[DATASET CONTENT Boundary: Start]
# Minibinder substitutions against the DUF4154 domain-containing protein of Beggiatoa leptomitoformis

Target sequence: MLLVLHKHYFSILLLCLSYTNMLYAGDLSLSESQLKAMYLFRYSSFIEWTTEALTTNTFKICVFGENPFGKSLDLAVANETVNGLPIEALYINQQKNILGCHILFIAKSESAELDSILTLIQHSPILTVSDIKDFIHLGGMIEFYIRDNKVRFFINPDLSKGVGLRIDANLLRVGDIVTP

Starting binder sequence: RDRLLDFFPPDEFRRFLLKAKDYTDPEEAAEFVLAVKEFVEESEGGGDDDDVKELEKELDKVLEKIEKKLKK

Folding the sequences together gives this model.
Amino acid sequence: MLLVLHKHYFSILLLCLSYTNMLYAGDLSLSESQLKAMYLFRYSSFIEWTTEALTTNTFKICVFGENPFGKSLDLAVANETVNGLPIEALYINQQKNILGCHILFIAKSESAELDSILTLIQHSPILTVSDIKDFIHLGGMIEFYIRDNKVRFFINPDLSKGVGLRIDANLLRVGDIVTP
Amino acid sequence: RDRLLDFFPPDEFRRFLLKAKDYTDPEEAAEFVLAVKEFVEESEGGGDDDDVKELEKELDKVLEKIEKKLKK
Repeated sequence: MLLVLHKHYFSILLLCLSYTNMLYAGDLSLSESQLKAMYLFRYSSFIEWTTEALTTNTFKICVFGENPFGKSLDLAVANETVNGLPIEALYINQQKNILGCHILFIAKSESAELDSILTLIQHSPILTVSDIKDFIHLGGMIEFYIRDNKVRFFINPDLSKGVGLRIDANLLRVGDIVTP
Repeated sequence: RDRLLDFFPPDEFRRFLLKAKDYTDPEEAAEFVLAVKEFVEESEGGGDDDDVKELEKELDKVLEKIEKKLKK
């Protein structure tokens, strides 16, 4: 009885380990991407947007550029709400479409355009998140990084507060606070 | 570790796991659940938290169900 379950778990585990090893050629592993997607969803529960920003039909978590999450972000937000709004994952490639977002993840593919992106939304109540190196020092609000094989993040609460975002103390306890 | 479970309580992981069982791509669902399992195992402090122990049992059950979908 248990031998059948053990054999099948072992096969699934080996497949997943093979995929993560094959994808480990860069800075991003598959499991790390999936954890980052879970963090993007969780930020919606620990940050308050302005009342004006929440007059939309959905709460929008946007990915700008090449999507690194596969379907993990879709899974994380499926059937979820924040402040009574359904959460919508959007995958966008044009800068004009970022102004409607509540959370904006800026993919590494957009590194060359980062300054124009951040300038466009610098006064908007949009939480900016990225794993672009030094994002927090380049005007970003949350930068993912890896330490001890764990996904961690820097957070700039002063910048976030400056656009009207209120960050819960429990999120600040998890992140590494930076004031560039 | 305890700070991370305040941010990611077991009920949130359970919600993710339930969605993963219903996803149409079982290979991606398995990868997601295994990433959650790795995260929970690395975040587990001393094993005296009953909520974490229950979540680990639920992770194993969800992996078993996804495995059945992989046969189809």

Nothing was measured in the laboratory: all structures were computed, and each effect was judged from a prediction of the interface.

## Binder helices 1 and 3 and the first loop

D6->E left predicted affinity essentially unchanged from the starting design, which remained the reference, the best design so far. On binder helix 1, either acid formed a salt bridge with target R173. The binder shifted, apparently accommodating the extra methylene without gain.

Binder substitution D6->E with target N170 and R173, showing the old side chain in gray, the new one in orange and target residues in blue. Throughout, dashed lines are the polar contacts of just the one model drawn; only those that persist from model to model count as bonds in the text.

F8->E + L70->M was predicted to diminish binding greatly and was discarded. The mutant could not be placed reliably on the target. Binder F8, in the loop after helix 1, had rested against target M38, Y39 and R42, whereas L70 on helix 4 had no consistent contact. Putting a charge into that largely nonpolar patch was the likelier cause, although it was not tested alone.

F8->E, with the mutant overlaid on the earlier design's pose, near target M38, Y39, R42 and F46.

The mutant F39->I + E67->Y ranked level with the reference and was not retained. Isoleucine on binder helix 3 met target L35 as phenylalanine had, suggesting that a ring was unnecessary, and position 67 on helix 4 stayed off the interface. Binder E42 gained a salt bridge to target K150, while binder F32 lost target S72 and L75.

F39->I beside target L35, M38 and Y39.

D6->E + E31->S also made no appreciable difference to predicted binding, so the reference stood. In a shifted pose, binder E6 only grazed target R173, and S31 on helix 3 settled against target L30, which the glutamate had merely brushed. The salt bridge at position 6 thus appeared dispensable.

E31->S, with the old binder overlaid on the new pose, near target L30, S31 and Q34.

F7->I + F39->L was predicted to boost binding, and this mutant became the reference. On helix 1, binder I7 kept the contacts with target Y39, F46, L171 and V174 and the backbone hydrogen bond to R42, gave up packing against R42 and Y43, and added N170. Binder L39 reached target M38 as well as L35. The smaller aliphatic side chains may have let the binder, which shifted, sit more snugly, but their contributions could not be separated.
[DATASET CONTENT Boundary: End]
[DATASET CONTENT Boundary: Start]
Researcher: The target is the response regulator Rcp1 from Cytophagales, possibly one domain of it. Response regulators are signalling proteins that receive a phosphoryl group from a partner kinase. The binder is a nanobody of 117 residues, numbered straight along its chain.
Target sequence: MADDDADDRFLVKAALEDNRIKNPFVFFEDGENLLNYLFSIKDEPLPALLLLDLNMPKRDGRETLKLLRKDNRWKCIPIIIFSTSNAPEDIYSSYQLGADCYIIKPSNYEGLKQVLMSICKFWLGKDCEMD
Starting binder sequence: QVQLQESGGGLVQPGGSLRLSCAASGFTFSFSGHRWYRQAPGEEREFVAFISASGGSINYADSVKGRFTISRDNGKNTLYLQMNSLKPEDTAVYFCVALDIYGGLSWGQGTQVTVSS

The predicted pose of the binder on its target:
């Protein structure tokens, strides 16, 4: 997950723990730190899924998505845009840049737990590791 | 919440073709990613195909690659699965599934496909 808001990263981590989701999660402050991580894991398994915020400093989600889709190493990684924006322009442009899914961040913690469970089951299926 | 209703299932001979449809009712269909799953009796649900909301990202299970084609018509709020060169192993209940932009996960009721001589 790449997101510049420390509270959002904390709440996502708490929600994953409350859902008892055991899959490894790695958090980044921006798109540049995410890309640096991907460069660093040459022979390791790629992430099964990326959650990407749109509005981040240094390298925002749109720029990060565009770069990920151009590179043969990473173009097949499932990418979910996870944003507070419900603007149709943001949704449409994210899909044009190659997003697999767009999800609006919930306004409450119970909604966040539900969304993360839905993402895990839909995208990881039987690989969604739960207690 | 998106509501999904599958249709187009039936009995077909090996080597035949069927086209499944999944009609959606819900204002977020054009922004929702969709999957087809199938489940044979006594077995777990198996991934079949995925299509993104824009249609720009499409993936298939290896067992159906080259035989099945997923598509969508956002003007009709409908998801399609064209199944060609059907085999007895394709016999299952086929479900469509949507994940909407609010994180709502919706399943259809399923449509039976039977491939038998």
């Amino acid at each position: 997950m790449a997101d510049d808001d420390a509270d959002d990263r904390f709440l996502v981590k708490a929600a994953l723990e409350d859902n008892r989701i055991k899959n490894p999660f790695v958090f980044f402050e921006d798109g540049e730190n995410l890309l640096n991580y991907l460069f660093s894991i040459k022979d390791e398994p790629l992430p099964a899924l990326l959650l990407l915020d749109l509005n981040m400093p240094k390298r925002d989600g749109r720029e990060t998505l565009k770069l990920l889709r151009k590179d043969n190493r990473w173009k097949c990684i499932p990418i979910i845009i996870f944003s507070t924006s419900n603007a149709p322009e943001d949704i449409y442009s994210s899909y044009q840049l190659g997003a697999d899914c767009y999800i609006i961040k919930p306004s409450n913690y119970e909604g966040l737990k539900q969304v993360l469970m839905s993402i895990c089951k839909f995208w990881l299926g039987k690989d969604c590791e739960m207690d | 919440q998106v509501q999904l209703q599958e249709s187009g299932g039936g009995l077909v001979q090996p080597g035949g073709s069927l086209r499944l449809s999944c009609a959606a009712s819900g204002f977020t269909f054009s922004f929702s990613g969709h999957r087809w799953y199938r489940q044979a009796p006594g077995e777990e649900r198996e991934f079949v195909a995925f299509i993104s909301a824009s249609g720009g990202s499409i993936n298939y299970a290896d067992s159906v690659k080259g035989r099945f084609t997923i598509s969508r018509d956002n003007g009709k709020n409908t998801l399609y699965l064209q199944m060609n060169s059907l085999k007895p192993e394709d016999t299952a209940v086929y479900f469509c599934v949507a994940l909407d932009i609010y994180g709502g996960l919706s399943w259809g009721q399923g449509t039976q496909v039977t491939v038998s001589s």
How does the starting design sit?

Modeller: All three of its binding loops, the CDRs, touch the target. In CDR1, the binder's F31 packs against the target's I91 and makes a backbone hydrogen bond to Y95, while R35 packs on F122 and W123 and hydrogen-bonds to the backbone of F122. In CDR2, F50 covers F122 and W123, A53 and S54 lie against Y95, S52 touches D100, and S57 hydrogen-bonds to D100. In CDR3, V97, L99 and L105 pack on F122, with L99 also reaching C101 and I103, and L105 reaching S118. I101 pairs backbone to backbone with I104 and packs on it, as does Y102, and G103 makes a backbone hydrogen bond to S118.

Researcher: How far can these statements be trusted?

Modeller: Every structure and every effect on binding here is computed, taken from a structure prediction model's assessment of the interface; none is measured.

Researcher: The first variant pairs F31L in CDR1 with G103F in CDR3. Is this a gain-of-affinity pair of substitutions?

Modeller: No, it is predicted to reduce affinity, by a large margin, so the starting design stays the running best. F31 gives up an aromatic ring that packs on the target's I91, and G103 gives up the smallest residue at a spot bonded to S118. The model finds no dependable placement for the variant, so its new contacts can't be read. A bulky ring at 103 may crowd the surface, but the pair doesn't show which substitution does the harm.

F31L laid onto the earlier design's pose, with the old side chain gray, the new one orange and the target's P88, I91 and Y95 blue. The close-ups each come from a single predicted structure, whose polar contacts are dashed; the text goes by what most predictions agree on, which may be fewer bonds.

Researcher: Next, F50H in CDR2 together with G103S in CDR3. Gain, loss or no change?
[DATASET CONTENT Boundary: End]
= TO DO =
Return only the lines between the one holding "Researcher: The target" and the one holding "The predicted pose", inclusive, exactly as they appear above.

= WRITTEN ANSWER =
Researcher: The target is the response regulator Rcp1 from Cytophagales, possibly one domain of it. Response regulators are signalling proteins that receive a phosphoryl group from a partner kinase. The binder is a nanobody of 117 residues, numbered straight along its chain.
Target sequence: MADDDADDRFLVKAALEDNRIKNPFVFFEDGENLLNYLFSIKDEPLPALLLLDLNMPKRDGRETLKLLRKDNRWKCIPIIIFSTSNAPEDIYSSYQLGADCYIIKPSNYEGLKQVLMSICKFWLGKDCEMD
Starting binder sequence: QVQLQESGGGLVQPGGSLRLSCAASGFTFSFSGHRWYRQAPGEEREFVAFISASGGSINYADSVKGRFTISRDNGKNTLYLQMNSLKPEDTAVYFCVALDIYGGLSWGQGTQVTVSS

The predicted pose of the binder on its target:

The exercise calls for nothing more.